Since these feelings may also occur with friendship, it’s tempting to think of your therapist as your friend, and even to seek out a friendship outside the therapy session, or after therapy is completed. However, it’s important to understand that an ethical therapist can never be your friend … no, not even on Facebook.
The guidelines of each one of the professional organizations for therapists (American Psychological Association, National Association for Social Workers, and others) all specifically prohibit relationships that involve a “dual role.” A dual role, for example, is when someone acts both as therapist and friend. For similar reasons, your therapist can’t offer you a job, or hire you to fix her computer. The American Association for Marriage and Family Therapy states in their Code of Ethics:
Marriage and family therapists are aware of their influential positions with respect to clients, and they avoid exploiting the trust and dependency of such persons. Therapists, therefore, make every effort to avoid conditions and multiple relationships with clients that could impair professional judgment or increase the risk of exploitation. Such relationships include, but are not limited to, business or close personal relationships with a client or the client’s immediate family.
So “dual roles” can impair professional judgment – your therapist may not be able to think about you as clearly and objectively if she is counting on your friendship. If you are fixing her car, and the car still won’t run after you’ve worked on it, how will you feel? how will she feel toward you? And “dual roles” can increase the risk of exploitation. If your therapist asks you to watch her children for her, will you feel free to tell her “no”, or would you feel obligated to grant her every request because she has done so much for you as a therapist?
Even Facebook “friending” your therapist can be risky.
Imagine, for example, that your therapist does “friend” you on Facebook. You will then have access to a good deal of personal information about your therapist. Sometimes this may involve direct violation of the HIPAA guidelines for confidentiality – because you may wonder about other people in her Friend list …are they her clients too? are they wondering about you? Or, on your therapist’s Facebook page, perhaps you will discover that he or she has political views or religious views that you strongly disagree with. How will you feel about your therapist then? will you continue to be able to confide in her trustingly? What if you see that she has posted sad news about the loss of a loved one? will it still be possible for you to go to therapy and confide your troubles, without worrying about your therapist’s own grief? And what if you discover that your therapist is divorcing her husband. Will you still feel the same about her ability to help you with your own marriage?
Therapy is not friendship. A therapist can be truly “there” for you, and can be an objective helper, in part because she will never need you to be “there” for her. A friendship is a two-way relationship where both people give and both receive. Friendship is very valuable and we all need friends to lean on; but it’s not the same as therapy. A friend will have an opinion about your life, will have a stake in some of your decisions, will need to count on you when she is down. A therapist is able to be available for you and dozens of other clients at the same time, but she cannot welcome her clients into her personal life.

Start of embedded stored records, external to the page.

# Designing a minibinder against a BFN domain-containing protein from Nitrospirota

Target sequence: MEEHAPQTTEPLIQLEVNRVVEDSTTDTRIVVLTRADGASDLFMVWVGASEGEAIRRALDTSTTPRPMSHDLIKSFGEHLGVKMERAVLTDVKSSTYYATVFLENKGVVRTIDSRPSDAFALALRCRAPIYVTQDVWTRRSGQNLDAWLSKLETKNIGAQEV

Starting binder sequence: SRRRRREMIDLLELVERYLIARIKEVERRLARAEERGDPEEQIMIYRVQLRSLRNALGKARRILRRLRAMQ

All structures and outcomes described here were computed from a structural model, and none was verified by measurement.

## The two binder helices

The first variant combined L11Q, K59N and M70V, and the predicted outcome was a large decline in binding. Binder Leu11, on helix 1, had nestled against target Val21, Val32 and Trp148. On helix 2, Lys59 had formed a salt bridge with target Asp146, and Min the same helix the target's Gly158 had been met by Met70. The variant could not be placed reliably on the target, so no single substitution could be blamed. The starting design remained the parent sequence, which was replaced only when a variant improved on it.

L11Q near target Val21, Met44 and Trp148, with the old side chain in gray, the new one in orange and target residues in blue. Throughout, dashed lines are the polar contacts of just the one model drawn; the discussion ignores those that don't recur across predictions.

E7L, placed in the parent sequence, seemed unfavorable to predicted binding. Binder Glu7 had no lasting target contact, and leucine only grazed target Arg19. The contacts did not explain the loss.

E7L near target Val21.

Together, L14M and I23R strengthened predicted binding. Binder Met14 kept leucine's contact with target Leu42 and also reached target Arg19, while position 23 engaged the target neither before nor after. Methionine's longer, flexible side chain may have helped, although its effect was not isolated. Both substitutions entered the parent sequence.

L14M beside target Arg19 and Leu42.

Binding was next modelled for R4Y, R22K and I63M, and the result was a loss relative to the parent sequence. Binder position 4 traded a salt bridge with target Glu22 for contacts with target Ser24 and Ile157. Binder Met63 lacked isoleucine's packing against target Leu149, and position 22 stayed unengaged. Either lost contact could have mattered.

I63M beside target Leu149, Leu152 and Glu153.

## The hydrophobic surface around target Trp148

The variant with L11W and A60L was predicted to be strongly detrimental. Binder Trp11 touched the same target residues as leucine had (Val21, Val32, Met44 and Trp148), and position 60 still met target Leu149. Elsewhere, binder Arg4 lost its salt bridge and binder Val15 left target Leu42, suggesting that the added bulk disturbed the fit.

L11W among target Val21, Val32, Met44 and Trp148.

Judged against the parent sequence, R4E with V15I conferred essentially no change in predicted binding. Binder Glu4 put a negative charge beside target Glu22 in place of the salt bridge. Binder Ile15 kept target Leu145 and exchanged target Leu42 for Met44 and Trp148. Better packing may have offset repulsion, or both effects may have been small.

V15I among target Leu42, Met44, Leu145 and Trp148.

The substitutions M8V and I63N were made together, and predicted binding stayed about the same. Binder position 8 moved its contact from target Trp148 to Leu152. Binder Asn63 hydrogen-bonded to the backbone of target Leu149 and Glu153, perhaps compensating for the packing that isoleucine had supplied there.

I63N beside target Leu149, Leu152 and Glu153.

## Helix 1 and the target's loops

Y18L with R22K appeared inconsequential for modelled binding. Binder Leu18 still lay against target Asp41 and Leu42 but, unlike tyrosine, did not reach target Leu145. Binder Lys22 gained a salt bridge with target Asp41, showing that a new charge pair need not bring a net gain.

Your therapist likely does have genuine caring and concern for you, and perhaps if you had met some other way, he or she could have become your friend. But once the therapy “contract” is established, that possibility no longer exists. In fact, most mental health professionals agree that even once psychotherapy has ended, the therapeutic relationship still exists and friendship or romantic relationships are still unethical. Most of us want our friends to be people we can see as an equal. Even once therapy has ended, the therapist is someone whom you have turned to for help and guidance, someone you have confided in and who has not confided in you. The relationship is not “equal” in that sense. Therefore the therapeutic boundary, for most professionals, must remain in place indefinitely.